A spokesman told The Washington Post on Saturday that the January dates Jones mentioned could represent when someone came into contact with a COVID-19-positive person or when the person visited the place they may have contracted the novel coronavirus.

"Epidemiologists collect information that informs the Department of Health of an individual's symptoms, contacts, and location of where they may have acquired COVID-19," the spokesperson told The Washington Post. "The first date of entry in answer to any question, COVID-related or not, is designated the event date."

Jones said the state tally of the number of COVID-19 tests administered is inflated because it represents the number of samples that have been taken and not the number of individuals who have been tested. A total of 1,371,401 people have been tested, according to the state's portal. About 300,000 fewer people — 1,078,088 — have been tested in Florida, according to Jones' calculation.

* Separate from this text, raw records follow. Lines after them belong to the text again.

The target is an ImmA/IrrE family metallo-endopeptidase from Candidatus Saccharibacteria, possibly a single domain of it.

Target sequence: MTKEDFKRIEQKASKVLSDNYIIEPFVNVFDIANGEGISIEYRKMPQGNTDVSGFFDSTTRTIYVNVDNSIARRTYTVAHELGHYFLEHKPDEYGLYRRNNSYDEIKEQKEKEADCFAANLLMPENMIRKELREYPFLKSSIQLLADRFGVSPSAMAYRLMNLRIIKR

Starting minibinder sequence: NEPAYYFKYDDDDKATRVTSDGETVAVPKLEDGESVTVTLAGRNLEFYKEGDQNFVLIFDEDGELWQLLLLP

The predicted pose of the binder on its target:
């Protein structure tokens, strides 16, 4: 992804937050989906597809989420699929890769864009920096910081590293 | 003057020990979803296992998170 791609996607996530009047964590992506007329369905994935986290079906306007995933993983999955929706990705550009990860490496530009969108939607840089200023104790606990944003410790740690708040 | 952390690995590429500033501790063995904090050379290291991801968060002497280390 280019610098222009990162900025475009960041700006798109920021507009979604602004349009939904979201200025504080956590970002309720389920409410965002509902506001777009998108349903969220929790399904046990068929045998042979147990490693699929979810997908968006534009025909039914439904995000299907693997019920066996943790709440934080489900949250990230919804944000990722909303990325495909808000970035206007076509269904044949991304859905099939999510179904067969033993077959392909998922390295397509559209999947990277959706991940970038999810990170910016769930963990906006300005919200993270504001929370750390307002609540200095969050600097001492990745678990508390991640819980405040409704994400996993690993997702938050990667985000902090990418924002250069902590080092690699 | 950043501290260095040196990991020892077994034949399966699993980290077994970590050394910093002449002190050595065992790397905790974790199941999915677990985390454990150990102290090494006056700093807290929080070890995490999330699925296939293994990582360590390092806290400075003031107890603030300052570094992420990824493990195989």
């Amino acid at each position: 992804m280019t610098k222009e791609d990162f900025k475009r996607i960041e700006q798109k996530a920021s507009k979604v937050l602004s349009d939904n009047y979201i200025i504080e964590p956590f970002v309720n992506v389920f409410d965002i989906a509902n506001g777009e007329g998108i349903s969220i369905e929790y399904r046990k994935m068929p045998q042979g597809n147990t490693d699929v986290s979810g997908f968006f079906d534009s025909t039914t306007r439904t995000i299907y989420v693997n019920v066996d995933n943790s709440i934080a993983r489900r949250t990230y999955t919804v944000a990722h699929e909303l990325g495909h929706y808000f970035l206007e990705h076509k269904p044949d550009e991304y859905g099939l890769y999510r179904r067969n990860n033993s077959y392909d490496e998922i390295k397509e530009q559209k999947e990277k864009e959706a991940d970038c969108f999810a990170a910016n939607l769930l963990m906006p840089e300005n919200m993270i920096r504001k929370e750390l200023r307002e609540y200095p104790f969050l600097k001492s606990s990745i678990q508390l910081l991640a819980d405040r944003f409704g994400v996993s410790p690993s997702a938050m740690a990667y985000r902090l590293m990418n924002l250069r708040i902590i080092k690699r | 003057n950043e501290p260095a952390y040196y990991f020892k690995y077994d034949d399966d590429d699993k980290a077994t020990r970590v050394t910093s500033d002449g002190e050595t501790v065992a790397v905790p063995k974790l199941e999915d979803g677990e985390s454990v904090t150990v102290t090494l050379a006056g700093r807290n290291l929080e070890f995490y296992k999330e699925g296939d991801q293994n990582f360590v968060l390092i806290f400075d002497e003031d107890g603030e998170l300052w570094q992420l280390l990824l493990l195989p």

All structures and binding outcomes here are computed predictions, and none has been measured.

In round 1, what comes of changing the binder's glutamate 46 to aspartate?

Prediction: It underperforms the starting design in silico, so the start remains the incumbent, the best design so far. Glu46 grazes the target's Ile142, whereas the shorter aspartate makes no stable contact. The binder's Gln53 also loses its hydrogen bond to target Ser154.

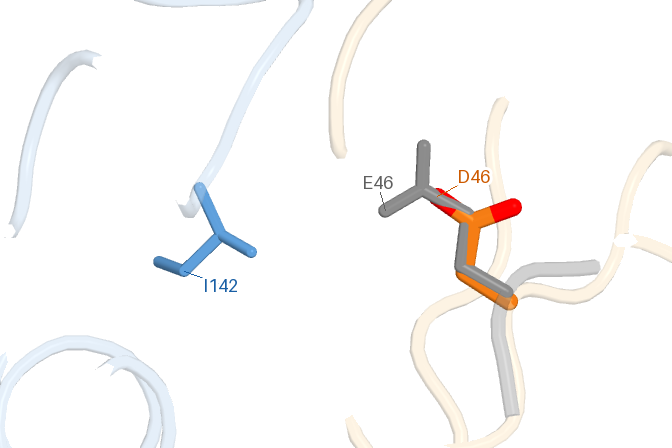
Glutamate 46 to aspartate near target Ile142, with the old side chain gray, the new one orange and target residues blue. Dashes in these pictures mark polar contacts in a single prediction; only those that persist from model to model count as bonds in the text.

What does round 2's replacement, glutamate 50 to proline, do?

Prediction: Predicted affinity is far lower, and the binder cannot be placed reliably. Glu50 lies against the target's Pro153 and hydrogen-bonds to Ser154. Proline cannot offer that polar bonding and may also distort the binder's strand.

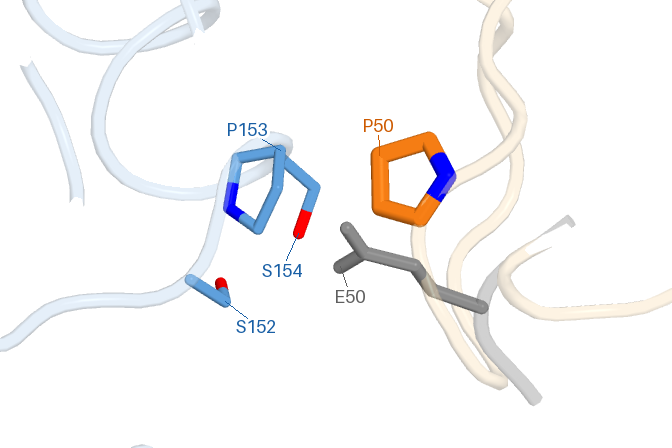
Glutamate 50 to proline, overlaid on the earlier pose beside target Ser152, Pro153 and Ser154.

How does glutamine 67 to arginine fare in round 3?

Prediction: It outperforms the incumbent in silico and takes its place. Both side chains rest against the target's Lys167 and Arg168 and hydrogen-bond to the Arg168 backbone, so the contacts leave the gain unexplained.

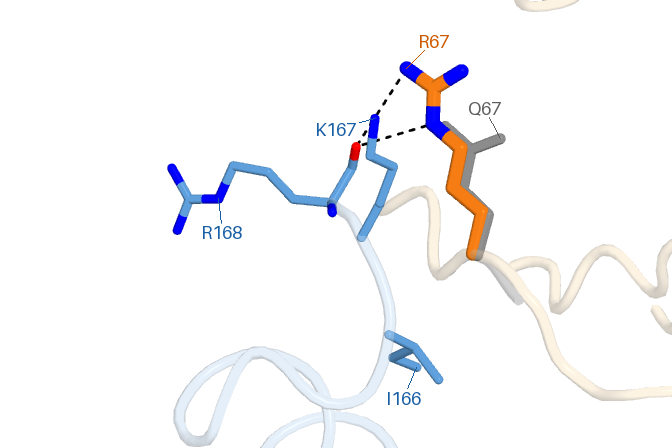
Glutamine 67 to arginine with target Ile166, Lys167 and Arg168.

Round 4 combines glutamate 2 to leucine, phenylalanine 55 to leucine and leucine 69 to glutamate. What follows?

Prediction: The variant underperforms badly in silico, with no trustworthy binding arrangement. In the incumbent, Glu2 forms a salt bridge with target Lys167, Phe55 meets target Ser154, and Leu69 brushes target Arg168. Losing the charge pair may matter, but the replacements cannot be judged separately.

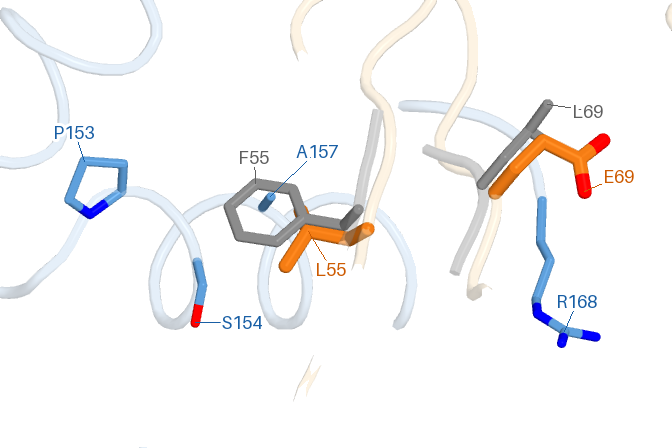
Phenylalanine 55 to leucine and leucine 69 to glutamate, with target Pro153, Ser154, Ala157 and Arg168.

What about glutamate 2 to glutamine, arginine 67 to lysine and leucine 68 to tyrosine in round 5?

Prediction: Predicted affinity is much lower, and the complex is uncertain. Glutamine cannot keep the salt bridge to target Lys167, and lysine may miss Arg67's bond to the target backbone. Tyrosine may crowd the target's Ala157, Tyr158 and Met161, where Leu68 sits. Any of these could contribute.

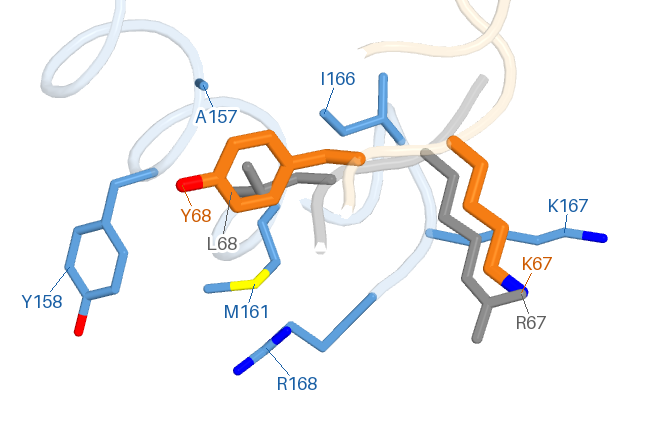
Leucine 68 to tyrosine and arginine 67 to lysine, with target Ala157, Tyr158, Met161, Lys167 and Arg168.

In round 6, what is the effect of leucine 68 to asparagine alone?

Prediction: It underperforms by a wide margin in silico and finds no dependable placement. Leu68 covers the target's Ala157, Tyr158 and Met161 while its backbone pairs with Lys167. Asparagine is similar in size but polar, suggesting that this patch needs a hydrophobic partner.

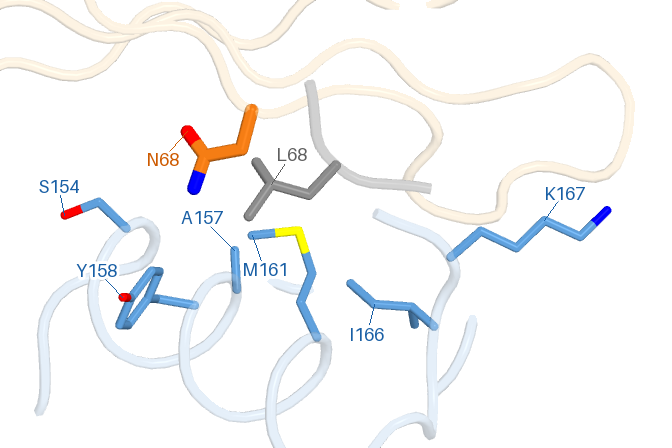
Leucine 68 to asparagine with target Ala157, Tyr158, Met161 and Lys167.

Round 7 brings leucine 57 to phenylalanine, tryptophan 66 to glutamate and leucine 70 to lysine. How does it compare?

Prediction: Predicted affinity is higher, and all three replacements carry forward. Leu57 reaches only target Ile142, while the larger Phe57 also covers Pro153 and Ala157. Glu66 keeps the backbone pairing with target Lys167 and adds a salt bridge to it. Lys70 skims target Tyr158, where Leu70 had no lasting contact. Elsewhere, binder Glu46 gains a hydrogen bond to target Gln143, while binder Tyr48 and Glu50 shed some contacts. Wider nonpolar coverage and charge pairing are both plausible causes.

According to Jones' portal, 81,269 people have tested positive for COVID-19 in Florida since the beginning of March. The official portal reports 73,552 have been so far infected by the virus. Jones told The Washington Post her portal accounts for positive antibody tests, whereas the state portal only counts people who test positive for the virus at the time they are tested.

On Friday, DeSantis attributed the rising number of COVID-19 infections and deaths to agricultural workers in the state, though as local10 reported, it's unlikely that farmworkers and the state's prison population are to blame for the entirety of the 1,902 new cases on Friday — the single most of any day so far in Florida until Saturday.

On Saturday, the state reported 2,581 new cases and 48 new deaths since Friday, according to the Miami Herald.